• Assignment:
Check each line of the material below for the word "MSCDSDGGFDPNTEQRIDFEKFTLVTPLDWVRFYPQGTDGFFGGLTNNRDTLYFDYGVFSFSSIDDVSENDETISFQELIVGGYSSKIVLEKREGEISTRFSFYSDKKDGTNLNRLYCYAPKDQELIKGIFLSHRFK". Say how many lines have it, and nothing else.

START Input records

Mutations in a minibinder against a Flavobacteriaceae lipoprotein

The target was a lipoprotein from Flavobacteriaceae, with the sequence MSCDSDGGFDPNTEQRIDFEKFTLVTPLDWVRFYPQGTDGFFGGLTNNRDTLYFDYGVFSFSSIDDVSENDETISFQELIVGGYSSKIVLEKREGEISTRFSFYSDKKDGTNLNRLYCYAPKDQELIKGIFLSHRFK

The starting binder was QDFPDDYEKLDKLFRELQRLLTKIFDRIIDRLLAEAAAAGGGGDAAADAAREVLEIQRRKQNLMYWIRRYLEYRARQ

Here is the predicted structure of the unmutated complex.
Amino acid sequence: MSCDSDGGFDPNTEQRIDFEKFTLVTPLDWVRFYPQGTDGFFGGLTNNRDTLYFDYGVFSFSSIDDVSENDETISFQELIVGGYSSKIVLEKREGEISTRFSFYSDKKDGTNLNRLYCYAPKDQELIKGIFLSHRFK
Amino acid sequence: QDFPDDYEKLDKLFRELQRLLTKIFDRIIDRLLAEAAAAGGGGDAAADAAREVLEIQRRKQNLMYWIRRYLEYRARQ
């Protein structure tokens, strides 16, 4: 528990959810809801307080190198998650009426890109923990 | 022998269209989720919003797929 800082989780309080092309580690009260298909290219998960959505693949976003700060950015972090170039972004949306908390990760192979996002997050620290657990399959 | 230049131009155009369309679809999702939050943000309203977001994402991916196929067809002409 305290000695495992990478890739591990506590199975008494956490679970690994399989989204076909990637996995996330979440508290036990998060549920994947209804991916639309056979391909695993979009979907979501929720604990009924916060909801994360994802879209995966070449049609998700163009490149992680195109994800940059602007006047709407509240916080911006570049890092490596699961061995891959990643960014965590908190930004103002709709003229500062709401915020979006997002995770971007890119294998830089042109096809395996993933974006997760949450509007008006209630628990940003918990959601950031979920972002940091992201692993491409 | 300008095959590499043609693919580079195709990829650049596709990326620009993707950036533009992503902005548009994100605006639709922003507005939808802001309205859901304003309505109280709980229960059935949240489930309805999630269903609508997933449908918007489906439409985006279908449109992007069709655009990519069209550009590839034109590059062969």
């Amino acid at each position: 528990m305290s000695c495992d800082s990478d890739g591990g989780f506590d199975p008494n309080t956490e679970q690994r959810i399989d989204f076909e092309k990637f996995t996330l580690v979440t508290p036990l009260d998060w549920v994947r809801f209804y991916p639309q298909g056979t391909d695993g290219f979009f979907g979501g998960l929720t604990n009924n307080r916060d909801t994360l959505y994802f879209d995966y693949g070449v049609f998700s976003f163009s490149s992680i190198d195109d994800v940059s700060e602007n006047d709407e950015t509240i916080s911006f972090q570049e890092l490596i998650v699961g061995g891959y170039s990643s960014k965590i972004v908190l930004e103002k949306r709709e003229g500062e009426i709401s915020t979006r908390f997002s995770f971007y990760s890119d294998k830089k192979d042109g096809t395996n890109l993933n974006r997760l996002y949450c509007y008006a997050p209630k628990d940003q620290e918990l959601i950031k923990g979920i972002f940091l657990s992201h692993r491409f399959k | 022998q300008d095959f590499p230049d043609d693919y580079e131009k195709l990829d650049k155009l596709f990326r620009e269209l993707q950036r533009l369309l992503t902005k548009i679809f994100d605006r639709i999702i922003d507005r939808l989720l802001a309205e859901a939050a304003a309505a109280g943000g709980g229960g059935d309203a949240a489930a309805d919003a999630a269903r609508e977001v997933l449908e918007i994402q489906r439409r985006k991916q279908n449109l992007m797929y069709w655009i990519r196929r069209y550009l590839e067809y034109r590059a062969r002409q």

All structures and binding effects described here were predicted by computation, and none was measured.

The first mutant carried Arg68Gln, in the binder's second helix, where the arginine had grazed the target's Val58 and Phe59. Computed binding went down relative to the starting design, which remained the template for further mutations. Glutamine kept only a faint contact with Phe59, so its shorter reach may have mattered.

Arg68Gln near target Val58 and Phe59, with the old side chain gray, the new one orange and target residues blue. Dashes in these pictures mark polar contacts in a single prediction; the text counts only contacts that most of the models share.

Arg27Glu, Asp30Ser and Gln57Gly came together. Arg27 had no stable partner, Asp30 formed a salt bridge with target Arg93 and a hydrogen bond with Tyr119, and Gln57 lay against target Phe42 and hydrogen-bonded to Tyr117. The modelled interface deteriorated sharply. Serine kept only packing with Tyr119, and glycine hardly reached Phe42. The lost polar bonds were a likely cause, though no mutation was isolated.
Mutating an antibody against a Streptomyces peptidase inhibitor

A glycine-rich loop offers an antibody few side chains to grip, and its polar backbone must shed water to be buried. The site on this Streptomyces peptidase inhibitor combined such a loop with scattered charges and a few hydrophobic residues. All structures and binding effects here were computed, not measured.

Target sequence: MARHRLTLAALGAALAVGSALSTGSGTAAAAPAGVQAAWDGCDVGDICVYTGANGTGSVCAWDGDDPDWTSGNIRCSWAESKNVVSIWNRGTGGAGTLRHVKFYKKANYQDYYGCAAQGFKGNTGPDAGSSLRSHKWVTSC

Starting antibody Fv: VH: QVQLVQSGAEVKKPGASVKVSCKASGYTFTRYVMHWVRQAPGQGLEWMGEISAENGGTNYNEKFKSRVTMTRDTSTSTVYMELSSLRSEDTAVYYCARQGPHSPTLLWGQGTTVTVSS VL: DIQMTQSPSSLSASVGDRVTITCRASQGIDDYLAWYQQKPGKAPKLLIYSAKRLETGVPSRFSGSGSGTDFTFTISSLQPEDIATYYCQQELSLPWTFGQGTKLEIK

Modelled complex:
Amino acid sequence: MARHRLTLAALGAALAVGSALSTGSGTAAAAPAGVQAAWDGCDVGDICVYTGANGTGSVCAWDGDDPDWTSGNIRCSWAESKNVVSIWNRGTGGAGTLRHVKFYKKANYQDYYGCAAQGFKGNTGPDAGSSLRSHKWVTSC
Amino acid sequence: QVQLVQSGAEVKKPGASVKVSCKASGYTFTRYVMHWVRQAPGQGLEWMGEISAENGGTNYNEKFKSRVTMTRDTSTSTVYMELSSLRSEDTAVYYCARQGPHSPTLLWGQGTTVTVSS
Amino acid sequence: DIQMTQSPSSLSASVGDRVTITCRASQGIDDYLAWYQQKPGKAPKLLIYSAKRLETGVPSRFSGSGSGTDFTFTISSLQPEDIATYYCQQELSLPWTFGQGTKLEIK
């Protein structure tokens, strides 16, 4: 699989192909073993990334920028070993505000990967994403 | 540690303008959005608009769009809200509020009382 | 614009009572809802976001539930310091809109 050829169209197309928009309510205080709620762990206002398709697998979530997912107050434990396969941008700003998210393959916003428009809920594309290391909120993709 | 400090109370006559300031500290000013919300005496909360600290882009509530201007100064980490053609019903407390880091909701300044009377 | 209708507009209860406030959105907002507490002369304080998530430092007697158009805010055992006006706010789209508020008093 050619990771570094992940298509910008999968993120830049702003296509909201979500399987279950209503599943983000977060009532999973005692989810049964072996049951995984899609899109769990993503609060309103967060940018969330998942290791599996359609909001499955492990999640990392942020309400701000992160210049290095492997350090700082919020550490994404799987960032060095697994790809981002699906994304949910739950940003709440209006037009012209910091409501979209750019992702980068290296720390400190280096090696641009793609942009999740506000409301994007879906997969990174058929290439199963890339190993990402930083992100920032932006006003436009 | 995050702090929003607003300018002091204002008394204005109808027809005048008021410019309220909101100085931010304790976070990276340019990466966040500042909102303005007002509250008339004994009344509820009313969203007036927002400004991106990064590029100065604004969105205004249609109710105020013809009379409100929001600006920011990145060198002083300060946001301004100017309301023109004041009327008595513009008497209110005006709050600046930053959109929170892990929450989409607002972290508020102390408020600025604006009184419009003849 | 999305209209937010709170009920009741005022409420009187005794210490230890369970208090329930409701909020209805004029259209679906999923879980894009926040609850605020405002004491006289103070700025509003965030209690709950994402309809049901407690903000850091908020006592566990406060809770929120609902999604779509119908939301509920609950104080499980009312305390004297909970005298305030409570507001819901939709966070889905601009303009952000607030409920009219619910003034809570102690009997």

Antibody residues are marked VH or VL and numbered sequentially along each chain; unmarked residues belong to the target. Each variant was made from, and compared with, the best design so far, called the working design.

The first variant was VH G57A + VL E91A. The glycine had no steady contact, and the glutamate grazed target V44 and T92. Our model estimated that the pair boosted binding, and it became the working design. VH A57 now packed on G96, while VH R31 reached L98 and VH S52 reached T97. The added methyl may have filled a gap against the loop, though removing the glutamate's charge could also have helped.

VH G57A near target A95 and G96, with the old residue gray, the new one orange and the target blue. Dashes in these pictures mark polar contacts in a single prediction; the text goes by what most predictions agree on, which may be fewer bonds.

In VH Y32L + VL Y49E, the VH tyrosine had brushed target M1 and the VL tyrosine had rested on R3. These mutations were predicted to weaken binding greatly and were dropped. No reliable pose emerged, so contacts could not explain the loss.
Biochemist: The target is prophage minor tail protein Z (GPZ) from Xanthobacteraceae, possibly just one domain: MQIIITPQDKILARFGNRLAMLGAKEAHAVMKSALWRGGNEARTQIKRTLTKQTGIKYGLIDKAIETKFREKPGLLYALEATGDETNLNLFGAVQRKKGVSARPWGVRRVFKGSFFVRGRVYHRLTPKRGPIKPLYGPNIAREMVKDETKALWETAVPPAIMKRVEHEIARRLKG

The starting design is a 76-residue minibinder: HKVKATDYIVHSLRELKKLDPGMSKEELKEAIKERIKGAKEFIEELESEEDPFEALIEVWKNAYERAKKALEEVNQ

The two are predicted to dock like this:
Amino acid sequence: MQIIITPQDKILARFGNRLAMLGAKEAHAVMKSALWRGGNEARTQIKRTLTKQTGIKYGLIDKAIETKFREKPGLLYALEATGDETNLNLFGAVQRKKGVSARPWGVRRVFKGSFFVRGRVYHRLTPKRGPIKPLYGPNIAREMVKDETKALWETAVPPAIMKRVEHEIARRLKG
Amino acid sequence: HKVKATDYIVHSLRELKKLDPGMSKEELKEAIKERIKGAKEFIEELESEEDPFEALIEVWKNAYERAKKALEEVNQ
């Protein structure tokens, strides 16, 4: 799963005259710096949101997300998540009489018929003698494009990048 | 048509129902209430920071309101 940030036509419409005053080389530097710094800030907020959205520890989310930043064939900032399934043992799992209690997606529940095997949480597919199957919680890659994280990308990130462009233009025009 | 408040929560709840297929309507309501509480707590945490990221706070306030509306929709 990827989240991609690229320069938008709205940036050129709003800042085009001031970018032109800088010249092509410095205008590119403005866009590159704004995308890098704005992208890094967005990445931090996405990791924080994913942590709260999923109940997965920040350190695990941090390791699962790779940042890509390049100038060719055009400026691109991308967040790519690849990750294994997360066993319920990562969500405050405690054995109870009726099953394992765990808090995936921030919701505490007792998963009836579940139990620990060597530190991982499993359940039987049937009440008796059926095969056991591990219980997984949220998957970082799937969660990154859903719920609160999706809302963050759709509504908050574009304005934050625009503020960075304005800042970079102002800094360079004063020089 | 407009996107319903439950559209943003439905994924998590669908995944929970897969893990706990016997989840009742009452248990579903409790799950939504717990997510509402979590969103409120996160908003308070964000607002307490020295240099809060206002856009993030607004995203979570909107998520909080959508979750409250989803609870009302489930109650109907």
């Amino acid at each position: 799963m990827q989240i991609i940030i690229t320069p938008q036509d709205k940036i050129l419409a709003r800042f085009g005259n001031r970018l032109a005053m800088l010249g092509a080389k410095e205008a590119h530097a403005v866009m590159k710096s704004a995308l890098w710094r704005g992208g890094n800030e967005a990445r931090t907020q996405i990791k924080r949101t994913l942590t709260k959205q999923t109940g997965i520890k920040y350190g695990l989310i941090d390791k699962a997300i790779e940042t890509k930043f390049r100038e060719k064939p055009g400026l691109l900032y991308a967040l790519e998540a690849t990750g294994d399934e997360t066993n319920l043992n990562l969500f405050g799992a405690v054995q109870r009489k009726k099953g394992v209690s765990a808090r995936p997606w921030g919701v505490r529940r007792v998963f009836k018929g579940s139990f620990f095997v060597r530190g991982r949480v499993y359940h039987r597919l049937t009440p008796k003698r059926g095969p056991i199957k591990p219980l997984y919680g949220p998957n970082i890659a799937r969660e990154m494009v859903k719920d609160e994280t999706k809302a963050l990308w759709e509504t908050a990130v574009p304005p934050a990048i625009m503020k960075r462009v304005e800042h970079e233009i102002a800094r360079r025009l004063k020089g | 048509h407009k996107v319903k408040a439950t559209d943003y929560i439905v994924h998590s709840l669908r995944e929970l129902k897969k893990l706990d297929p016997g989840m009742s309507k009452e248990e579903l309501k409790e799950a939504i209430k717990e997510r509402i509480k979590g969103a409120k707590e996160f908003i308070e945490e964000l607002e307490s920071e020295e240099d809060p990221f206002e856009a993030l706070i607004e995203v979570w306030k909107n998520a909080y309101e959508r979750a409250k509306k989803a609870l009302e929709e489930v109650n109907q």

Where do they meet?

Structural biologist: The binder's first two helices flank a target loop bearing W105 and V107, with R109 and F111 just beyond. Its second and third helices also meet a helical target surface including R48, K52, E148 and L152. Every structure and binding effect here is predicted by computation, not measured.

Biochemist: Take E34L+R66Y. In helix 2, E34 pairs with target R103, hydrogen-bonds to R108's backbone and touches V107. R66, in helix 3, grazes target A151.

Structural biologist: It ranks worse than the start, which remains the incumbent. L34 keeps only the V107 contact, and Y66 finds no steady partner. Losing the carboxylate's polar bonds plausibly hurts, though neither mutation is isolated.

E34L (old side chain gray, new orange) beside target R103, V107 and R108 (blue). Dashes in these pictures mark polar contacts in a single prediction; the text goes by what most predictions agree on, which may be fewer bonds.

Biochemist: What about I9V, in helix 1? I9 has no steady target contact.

END Input records

• Expected answer:
2